DATASET EXCERPTS:
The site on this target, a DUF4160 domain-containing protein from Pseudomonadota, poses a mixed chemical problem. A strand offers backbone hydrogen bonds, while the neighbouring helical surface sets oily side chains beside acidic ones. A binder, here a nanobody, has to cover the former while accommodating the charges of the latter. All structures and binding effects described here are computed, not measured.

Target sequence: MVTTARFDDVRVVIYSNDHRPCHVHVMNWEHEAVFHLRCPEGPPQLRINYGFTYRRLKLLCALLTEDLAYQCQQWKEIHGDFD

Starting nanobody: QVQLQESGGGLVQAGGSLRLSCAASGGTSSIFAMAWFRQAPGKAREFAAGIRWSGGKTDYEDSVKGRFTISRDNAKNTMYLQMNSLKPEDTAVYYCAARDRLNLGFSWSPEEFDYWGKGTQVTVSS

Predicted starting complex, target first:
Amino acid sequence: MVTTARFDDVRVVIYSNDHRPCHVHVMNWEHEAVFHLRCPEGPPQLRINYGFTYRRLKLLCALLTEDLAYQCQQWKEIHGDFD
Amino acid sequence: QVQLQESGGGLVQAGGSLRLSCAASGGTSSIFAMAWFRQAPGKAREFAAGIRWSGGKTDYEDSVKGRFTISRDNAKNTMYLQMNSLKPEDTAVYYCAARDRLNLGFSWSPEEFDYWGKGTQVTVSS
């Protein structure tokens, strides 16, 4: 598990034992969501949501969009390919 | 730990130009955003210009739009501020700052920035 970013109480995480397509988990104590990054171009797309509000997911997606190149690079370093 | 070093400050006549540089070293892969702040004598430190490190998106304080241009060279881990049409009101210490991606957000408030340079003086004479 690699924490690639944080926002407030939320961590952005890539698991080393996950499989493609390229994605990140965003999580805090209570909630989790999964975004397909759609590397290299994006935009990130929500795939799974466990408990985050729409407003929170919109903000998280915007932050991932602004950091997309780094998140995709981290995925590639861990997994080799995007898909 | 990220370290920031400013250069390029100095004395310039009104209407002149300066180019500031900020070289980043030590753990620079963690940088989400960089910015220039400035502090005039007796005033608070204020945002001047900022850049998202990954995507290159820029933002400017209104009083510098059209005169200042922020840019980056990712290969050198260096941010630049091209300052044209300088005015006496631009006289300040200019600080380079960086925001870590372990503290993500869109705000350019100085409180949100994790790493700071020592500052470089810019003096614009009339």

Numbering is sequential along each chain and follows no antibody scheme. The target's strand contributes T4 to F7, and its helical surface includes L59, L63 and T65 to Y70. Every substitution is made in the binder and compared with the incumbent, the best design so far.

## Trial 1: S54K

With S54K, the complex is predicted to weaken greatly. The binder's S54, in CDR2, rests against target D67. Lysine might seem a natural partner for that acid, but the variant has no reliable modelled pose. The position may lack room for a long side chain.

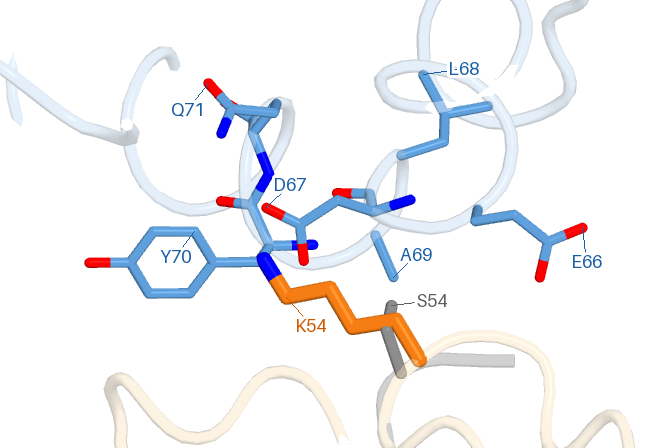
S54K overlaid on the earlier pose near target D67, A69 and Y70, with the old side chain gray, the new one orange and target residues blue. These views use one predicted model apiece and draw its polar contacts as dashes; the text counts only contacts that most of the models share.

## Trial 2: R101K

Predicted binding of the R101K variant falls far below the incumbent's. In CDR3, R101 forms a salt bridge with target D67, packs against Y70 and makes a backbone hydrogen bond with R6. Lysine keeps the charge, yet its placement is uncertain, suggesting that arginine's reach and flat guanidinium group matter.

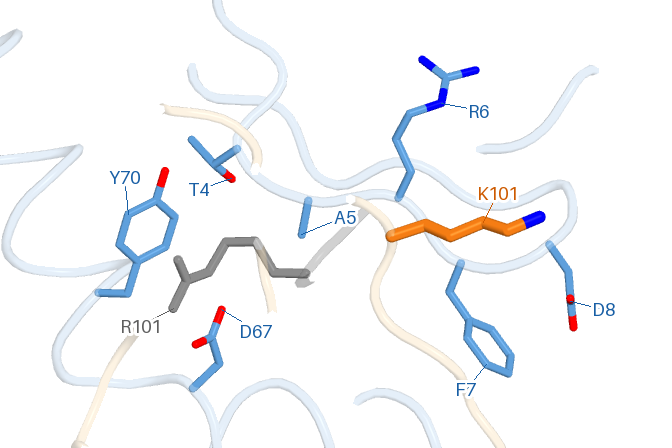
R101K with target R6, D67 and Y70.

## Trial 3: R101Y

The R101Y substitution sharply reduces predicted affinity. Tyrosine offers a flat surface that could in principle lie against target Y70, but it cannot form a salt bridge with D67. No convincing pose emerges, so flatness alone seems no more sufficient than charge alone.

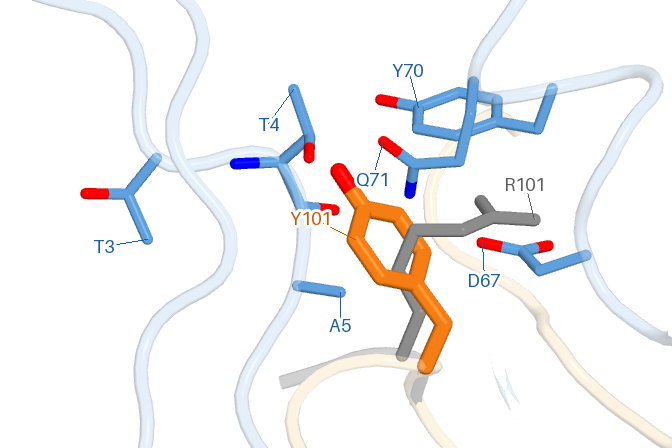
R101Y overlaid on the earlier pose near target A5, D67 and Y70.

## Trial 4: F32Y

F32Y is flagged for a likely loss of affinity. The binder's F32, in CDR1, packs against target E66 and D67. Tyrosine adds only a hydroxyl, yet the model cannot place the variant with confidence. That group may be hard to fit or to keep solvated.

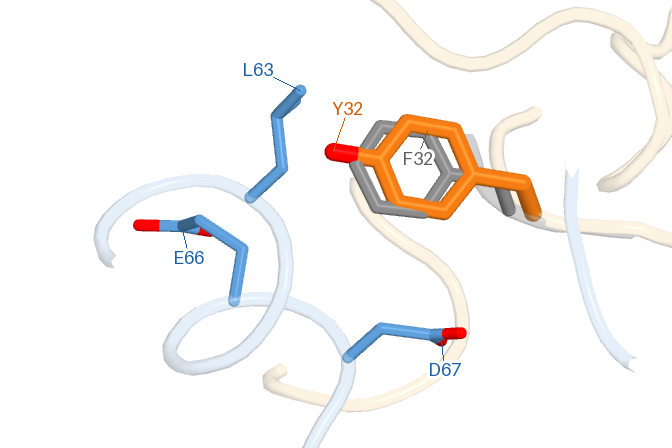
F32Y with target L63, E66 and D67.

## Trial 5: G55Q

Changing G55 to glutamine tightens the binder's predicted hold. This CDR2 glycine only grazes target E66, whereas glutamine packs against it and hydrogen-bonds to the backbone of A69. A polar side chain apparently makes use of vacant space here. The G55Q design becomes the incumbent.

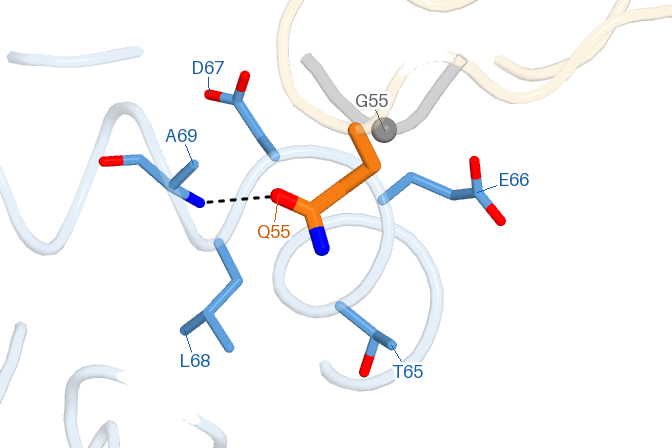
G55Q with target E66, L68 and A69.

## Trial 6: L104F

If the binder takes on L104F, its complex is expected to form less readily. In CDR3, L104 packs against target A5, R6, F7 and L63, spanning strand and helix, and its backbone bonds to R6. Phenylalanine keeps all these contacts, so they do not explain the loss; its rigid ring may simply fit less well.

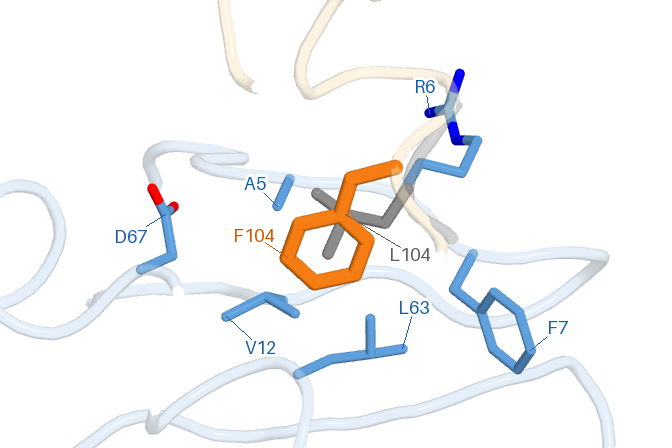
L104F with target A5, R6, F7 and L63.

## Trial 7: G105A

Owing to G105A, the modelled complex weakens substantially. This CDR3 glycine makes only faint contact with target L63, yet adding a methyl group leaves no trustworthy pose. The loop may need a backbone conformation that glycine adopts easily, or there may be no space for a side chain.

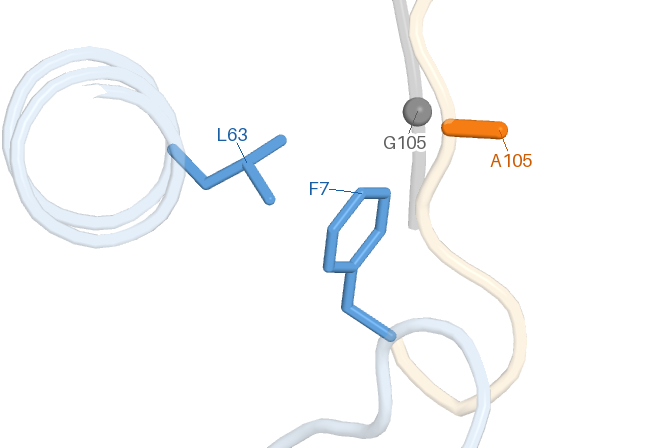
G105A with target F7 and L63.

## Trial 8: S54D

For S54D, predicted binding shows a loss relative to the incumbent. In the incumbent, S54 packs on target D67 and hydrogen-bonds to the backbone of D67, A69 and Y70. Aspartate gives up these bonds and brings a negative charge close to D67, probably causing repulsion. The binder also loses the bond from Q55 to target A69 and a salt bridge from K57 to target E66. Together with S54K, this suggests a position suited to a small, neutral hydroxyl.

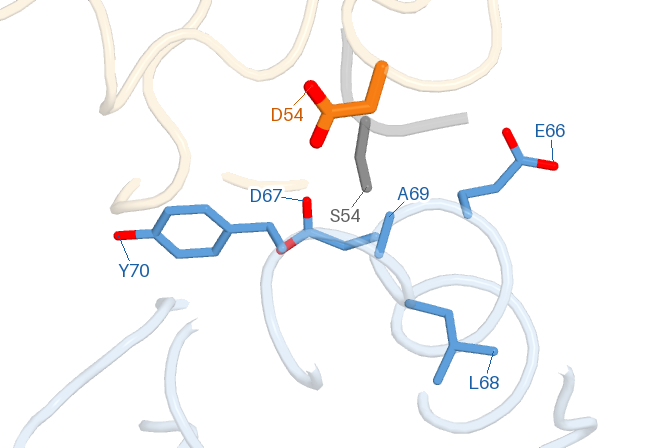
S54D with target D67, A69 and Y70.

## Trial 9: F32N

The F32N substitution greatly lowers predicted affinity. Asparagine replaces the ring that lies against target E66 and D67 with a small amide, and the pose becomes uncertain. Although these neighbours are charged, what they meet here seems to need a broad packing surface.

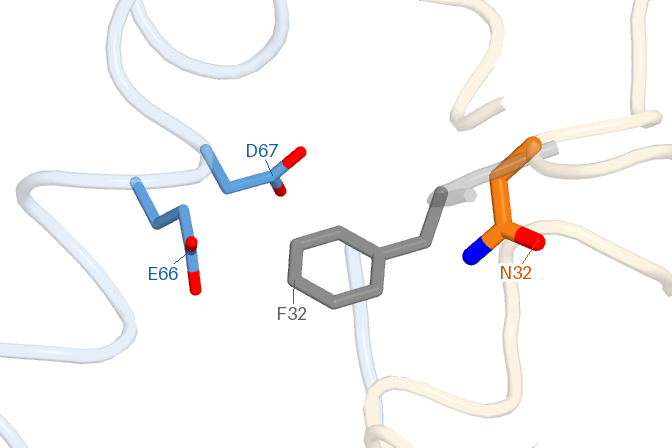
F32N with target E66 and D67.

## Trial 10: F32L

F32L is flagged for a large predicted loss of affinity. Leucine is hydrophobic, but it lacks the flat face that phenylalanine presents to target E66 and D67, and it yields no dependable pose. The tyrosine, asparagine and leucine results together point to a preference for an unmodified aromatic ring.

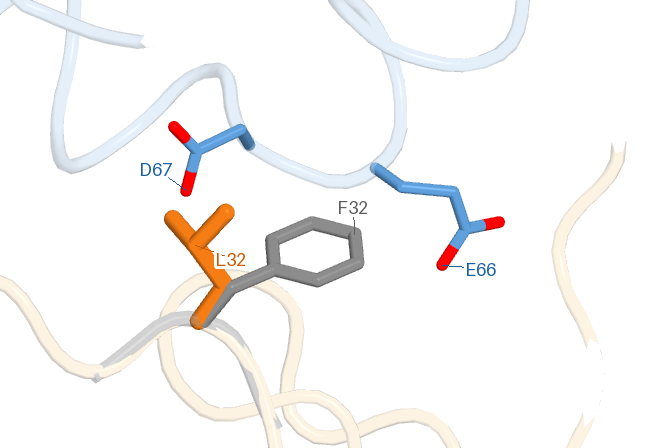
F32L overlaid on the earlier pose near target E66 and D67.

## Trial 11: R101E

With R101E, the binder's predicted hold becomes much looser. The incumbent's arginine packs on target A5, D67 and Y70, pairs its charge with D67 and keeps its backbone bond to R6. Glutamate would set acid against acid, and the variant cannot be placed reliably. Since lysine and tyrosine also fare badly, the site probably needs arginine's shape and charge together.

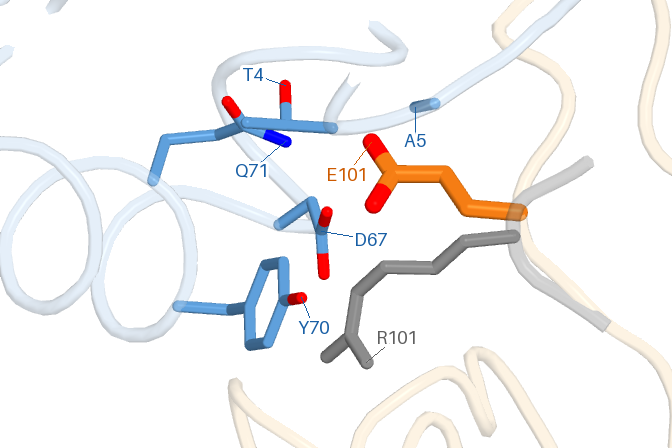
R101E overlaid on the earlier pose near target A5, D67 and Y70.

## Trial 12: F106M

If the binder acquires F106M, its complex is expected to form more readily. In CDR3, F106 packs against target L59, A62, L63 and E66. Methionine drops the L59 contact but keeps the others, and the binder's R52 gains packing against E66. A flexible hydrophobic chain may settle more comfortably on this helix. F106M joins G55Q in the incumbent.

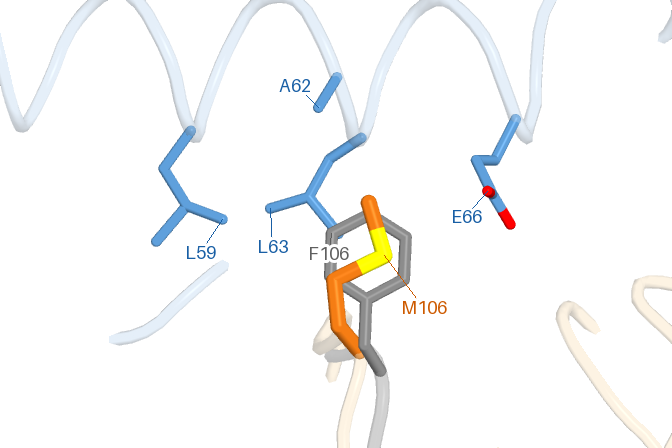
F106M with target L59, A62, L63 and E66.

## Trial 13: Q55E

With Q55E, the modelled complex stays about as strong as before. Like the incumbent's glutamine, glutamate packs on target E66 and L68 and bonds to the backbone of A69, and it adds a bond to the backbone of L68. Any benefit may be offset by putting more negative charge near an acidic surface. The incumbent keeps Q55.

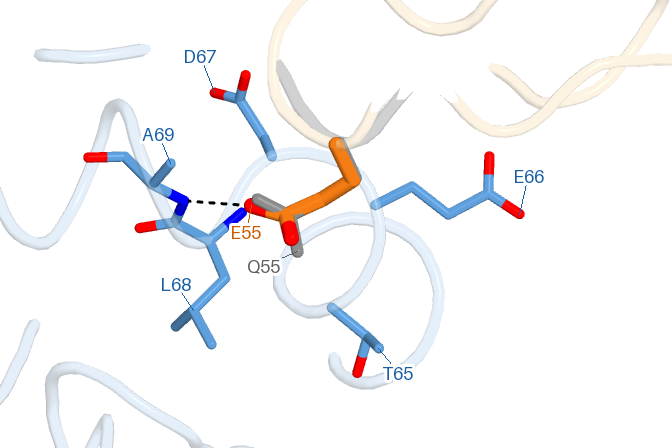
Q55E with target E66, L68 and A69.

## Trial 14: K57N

WHAT THE EXERCISE ASKS: For this listing, copy out every line that includes the word "overlaid".

PROBLEM SOLUTION:
S54K overlaid on the earlier pose near target D67, A69 and Y70, with the old side chain gray, the new one orange and target residues blue. These views use one predicted model apiece and draw its polar contacts as dashes; the text counts only contacts that most of the models share.
R101Y overlaid on the earlier pose near target A5, D67 and Y70.
F32L overlaid on the earlier pose near target E66 and D67.
R101E overlaid on the earlier pose near target A5, D67 and Y70.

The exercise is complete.